## TASK ITEM
For each line below that holds the string "overlaid", add one to a tally; report that tally alone.

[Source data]
--- START ---

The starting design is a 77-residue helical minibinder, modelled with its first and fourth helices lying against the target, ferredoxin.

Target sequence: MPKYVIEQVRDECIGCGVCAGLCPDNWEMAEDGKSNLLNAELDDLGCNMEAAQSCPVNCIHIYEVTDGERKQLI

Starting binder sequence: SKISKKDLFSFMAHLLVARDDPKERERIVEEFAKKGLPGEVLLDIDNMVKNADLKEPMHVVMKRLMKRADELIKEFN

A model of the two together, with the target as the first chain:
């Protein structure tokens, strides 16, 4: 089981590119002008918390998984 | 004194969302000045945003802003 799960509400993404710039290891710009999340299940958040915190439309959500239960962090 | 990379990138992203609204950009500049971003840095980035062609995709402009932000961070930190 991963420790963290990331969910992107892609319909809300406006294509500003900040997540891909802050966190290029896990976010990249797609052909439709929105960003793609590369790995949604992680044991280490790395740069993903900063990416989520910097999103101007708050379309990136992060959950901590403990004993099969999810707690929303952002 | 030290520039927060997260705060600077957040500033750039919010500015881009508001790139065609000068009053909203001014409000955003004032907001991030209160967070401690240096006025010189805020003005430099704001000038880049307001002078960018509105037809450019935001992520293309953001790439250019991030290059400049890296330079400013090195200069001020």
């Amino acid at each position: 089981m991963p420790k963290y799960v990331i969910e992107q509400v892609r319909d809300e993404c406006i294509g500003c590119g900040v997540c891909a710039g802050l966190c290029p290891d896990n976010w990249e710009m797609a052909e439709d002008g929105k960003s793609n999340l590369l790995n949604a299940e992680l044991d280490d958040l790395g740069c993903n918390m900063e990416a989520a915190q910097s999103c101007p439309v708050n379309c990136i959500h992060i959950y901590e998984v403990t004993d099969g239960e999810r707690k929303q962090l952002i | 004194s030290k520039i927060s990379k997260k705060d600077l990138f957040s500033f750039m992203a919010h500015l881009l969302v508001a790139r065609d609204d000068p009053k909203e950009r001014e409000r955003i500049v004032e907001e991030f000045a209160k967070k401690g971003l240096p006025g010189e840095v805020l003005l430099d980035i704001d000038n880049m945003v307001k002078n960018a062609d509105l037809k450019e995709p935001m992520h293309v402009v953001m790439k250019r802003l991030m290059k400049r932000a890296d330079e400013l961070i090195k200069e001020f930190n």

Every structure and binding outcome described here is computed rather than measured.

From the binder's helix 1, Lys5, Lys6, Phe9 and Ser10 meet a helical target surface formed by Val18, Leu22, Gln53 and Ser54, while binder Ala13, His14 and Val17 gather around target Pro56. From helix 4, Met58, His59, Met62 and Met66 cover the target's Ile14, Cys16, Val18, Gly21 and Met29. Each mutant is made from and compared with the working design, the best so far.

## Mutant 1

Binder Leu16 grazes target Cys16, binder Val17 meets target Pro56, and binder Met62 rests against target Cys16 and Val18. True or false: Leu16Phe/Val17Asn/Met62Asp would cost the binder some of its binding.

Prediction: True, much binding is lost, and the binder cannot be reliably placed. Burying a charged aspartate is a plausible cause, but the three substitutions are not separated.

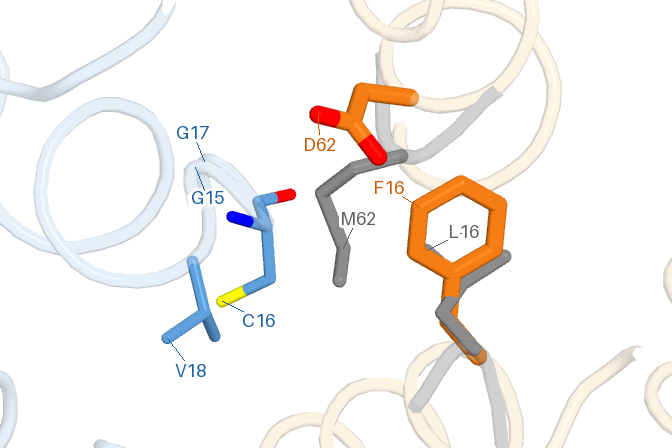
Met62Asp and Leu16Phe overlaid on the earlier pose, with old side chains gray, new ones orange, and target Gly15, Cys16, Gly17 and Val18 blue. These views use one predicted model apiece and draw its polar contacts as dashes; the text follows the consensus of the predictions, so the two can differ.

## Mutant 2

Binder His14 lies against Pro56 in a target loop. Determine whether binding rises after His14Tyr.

--- END ---
--- START ---

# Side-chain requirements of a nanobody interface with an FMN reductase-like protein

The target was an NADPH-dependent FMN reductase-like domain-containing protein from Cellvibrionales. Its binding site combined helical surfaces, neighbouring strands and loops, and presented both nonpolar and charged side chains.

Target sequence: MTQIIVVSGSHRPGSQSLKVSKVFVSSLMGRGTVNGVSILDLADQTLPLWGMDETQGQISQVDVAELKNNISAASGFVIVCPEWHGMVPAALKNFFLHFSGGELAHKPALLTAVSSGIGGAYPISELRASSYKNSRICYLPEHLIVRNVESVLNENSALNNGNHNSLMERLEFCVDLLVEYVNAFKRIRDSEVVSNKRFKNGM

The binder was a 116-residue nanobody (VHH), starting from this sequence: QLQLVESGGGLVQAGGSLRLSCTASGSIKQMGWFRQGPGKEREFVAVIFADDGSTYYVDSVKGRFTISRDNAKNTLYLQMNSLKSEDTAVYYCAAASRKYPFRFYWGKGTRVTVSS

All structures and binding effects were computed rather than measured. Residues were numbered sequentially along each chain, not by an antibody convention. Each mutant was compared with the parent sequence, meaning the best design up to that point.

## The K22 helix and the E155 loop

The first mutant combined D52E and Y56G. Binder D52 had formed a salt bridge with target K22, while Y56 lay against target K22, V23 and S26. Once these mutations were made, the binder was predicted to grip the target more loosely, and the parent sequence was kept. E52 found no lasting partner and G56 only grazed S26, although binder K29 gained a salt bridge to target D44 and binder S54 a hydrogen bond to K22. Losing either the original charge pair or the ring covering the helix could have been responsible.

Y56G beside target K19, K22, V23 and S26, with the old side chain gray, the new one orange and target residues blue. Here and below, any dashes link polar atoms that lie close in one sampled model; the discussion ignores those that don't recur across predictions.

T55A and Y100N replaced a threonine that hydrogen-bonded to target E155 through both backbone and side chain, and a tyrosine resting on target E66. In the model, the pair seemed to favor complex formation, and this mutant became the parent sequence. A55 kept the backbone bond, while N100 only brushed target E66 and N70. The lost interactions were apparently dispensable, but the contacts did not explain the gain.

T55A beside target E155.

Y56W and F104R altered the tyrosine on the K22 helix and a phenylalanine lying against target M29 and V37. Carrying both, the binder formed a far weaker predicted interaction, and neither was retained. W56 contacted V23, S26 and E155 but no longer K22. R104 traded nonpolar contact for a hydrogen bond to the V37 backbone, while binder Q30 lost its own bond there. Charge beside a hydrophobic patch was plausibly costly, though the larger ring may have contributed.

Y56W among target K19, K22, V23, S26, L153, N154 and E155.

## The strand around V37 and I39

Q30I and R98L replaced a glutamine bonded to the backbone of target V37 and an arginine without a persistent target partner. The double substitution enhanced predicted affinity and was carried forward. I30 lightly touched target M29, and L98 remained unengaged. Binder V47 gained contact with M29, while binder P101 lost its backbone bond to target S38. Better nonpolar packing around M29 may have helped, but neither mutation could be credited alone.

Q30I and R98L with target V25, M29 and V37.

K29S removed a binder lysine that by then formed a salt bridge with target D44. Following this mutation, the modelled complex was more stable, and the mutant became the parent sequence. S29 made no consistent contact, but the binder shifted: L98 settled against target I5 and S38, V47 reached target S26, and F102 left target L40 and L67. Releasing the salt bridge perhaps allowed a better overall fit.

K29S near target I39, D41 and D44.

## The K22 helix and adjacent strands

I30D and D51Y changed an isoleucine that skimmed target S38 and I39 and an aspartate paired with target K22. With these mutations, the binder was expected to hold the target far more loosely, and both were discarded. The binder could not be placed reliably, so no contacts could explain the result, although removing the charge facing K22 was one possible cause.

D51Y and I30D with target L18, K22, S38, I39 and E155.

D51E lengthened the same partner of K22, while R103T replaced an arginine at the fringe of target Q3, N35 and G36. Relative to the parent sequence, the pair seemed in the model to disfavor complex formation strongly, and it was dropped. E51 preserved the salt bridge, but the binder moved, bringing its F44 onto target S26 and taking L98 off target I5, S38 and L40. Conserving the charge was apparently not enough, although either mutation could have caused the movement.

--- END ---
--- START ---

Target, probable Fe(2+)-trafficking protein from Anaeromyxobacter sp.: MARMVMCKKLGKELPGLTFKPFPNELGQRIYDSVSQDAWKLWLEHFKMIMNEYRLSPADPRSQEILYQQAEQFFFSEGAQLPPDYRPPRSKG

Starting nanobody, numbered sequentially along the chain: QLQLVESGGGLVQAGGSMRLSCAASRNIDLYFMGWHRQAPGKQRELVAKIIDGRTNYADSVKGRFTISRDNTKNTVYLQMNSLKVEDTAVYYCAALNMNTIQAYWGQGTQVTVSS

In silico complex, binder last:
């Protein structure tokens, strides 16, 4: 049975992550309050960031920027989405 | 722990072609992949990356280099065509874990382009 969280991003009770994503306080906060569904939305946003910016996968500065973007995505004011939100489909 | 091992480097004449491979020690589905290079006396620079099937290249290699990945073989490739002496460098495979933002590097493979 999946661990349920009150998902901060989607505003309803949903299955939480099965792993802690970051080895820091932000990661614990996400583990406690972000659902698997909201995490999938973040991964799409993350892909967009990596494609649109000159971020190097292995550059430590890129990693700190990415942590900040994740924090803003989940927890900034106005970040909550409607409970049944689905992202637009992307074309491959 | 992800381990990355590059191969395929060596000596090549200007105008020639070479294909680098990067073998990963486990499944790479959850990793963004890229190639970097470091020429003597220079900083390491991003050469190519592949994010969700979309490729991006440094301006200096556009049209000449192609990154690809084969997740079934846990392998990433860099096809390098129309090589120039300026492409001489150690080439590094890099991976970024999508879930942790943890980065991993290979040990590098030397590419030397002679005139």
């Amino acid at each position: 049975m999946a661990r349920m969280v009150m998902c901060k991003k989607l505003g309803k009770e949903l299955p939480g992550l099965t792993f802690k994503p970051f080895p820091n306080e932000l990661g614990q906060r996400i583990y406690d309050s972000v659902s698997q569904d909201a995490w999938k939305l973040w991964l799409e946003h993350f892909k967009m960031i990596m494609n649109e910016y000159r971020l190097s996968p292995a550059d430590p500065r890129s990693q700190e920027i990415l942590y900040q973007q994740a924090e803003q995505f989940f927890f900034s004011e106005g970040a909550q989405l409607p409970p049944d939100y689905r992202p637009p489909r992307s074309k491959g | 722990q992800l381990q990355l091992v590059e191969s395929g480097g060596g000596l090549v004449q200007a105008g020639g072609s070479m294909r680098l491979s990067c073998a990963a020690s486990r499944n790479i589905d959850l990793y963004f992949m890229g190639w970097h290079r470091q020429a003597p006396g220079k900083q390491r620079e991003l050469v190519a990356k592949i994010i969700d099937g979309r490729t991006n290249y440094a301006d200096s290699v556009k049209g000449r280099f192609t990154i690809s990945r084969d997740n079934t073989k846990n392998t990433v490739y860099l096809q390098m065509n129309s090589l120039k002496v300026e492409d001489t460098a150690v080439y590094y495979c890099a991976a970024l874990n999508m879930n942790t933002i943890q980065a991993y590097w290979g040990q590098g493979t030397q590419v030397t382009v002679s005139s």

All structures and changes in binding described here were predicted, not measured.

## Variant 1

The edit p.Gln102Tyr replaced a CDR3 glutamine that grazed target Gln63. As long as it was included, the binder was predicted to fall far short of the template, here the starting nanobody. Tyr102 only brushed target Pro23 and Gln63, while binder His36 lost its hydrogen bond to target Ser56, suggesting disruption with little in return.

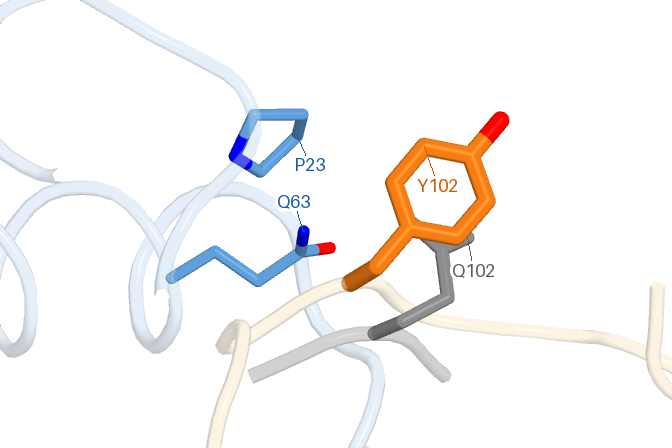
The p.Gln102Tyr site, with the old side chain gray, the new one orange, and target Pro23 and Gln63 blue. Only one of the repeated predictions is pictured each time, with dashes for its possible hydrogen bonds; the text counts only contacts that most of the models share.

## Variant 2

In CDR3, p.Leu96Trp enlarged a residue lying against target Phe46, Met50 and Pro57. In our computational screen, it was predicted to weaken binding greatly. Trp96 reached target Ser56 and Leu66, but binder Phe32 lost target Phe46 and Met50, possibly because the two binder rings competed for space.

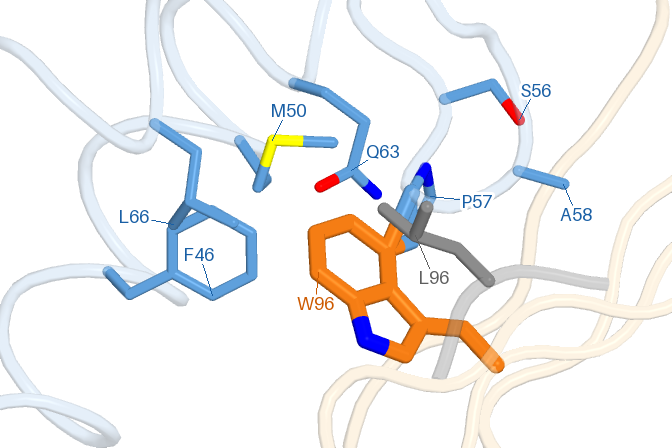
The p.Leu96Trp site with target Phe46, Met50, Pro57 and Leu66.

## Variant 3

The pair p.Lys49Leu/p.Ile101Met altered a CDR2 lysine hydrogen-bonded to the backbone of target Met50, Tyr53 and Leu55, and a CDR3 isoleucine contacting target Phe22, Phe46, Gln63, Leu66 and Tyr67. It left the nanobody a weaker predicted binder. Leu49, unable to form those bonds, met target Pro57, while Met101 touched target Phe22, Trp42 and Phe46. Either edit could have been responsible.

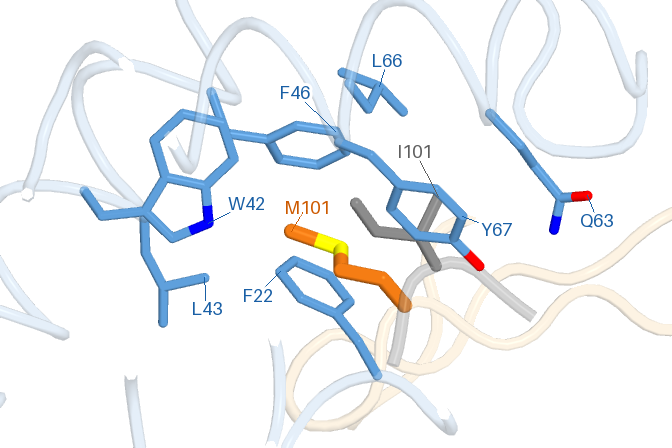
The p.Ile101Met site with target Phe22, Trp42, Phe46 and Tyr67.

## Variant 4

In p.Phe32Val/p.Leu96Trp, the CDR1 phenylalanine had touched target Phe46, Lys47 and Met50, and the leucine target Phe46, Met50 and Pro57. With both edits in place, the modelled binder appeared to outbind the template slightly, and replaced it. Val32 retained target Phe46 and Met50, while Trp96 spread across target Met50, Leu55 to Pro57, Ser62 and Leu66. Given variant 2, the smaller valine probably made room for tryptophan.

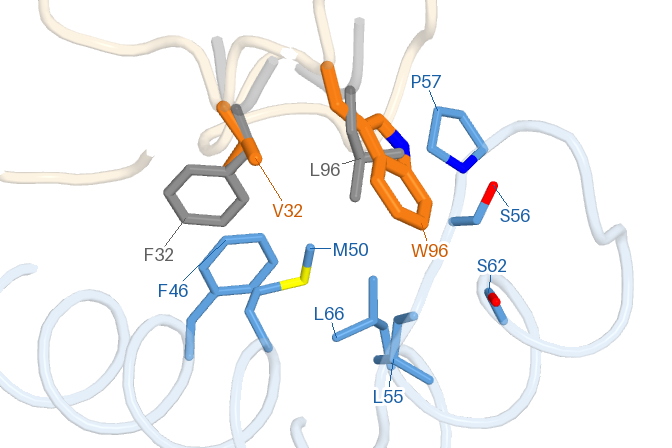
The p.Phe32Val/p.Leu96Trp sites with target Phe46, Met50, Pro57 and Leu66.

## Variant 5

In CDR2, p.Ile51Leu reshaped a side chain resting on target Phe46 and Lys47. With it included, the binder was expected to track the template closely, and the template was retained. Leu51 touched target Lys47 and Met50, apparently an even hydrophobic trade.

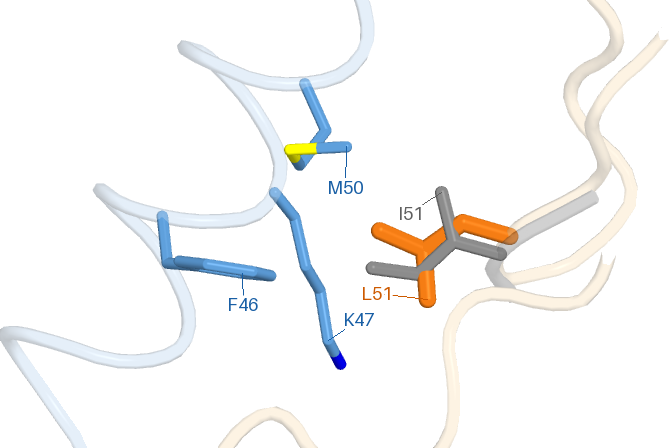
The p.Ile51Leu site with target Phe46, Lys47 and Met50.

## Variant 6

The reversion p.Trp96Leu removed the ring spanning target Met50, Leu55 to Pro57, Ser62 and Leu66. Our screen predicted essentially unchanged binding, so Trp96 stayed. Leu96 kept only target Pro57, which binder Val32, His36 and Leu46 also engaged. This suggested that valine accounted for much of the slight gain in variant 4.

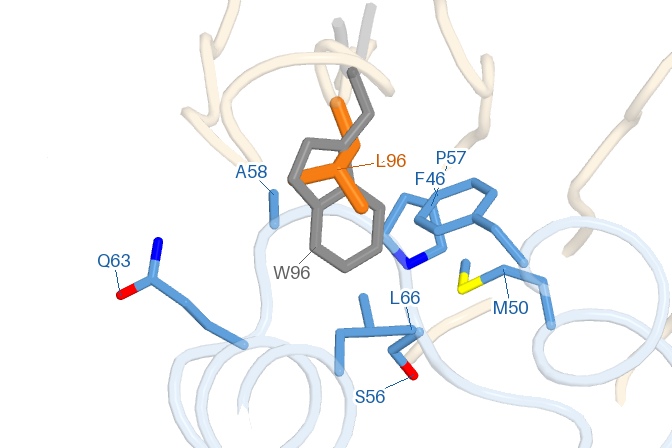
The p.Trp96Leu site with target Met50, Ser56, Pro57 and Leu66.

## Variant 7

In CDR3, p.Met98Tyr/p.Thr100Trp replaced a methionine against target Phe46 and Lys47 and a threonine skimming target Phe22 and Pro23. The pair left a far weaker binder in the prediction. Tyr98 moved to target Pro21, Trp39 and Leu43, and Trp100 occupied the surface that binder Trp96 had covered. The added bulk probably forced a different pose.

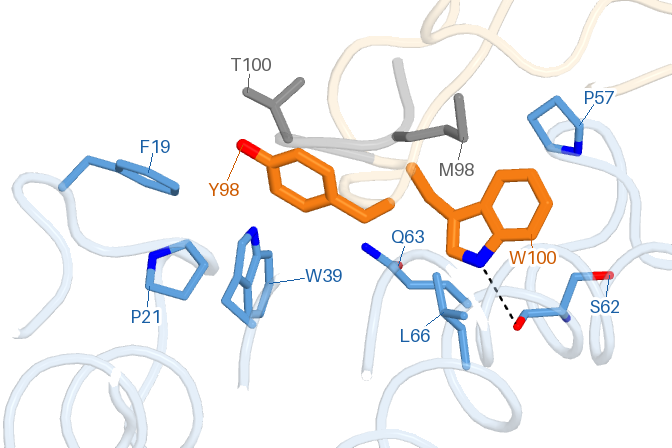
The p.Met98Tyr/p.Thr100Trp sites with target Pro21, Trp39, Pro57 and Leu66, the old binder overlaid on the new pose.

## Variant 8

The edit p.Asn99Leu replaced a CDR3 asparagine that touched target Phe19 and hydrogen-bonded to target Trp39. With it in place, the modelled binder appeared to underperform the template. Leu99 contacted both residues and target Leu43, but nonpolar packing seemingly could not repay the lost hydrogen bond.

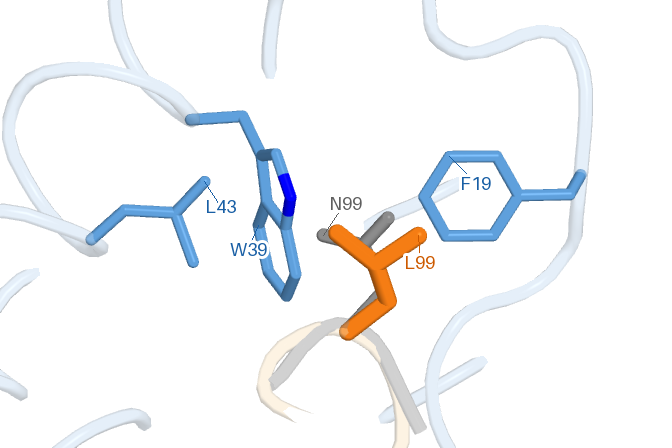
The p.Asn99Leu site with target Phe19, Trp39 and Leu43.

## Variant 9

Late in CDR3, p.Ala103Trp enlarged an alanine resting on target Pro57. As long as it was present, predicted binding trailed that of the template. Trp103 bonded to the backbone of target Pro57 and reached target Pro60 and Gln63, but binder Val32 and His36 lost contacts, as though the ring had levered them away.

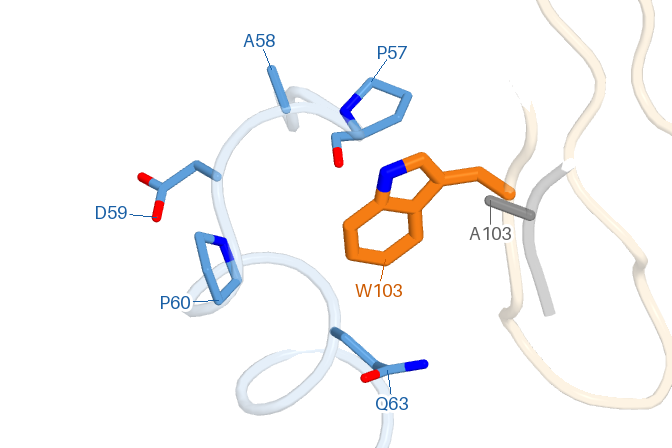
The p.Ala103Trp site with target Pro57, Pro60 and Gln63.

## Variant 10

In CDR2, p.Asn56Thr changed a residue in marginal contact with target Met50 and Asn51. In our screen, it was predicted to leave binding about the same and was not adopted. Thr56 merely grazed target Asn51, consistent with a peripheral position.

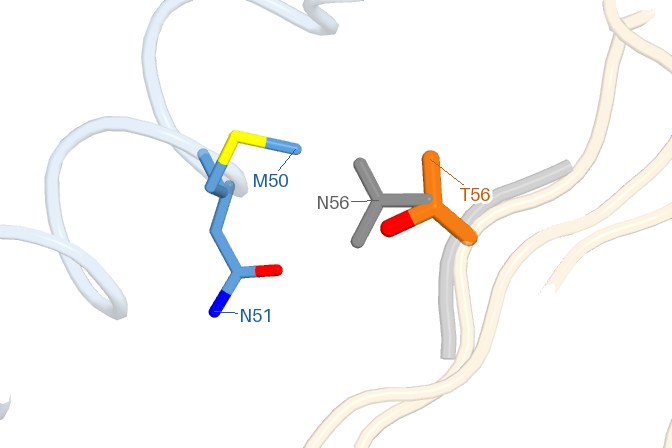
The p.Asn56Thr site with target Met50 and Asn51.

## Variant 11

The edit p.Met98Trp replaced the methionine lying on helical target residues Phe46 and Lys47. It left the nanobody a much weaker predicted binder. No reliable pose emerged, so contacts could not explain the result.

--- END ---

## SOLUTION TO THE PROBLEM
2